| Work order |
All that is wanted is the exact text of the lines below from the one with "The starting nanobody, numbered" through the one with "Biochemist: How would", inclusive, minus any pictures.

======

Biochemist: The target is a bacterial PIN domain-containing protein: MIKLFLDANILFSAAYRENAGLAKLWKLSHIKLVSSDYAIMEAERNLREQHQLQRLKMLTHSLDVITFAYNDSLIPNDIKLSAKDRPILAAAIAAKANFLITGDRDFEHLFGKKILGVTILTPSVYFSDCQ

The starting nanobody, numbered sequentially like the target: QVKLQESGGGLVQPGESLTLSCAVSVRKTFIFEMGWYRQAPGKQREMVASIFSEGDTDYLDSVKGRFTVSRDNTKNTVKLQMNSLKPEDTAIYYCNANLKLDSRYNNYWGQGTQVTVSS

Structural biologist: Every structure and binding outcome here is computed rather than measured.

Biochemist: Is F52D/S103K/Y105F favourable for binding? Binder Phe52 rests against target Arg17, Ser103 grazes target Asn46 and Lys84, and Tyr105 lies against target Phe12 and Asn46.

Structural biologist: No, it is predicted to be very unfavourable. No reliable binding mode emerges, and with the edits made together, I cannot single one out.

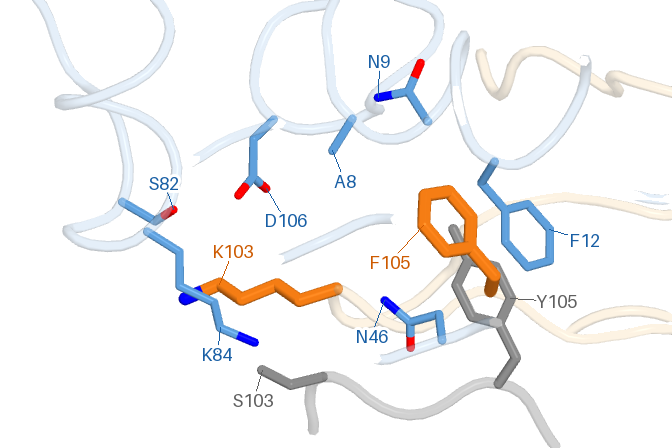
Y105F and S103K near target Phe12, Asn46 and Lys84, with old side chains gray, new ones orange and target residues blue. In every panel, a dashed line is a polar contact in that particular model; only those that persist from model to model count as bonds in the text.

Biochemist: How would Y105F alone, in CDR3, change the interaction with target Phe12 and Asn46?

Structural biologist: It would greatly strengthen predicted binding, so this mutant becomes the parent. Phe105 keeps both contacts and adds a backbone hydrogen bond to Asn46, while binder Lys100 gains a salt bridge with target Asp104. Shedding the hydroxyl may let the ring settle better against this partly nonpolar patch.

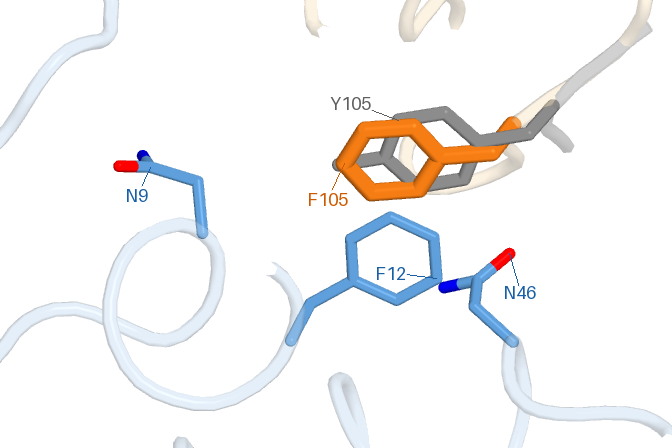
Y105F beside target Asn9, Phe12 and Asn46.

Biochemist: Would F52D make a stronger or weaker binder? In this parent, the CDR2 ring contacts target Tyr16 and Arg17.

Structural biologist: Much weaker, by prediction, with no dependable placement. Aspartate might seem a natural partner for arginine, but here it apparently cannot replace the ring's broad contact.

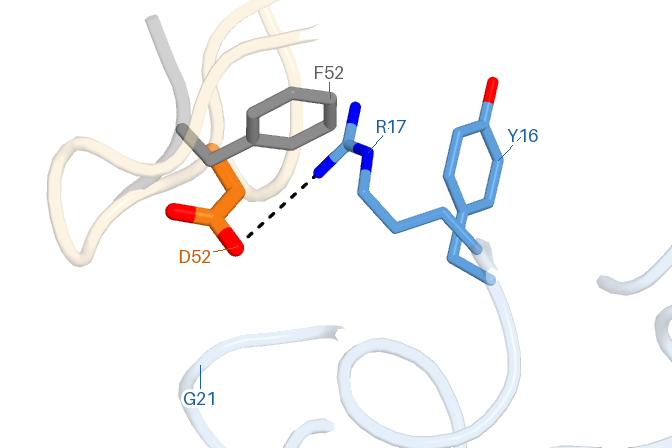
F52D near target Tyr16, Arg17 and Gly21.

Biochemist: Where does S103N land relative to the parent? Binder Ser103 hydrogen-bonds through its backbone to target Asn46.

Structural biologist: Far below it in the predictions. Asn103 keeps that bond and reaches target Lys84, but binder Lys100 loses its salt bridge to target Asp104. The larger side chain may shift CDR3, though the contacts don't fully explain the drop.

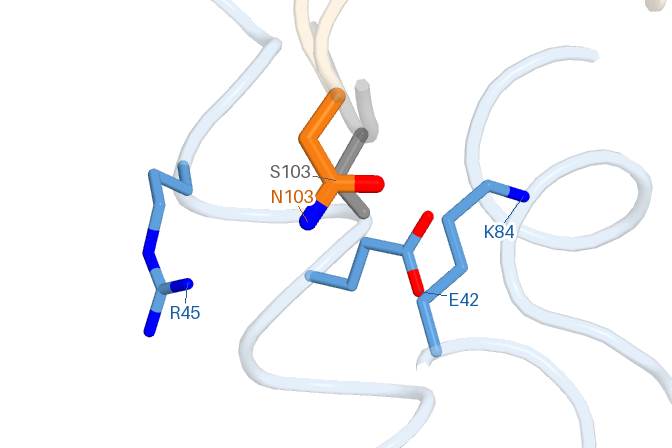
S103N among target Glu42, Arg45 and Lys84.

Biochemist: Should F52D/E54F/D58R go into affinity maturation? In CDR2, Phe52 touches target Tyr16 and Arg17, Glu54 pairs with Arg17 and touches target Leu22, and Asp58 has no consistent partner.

======

| Output for this exercise |
The starting nanobody, numbered sequentially like the target: QVKLQESGGGLVQPGESLTLSCAVSVRKTFIFEMGWYRQAPGKQREMVASIFSEGDTDYLDSVKGRFTVSRDNTKNTVKLQMNSLKPEDTAIYYCNANLKLDSRYNNYWGQGTQVTVSS

Structural biologist: Every structure and binding outcome here is computed rather than measured.

Biochemist: Is F52D/S103K/Y105F favourable for binding? Binder Phe52 rests against target Arg17, Ser103 grazes target Asn46 and Lys84, and Tyr105 lies against target Phe12 and Asn46.

Structural biologist: No, it is predicted to be very unfavourable. No reliable binding mode emerges, and with the edits made together, I cannot single one out.

Y105F and S103K near target Phe12, Asn46 and Lys84, with old side chains gray, new ones orange and target residues blue. In every panel, a dashed line is a polar contact in that particular model; only those that persist from model to model count as bonds in the text.

Biochemist: How would Y105F alone, in CDR3, change the interaction with target Phe12 and Asn46?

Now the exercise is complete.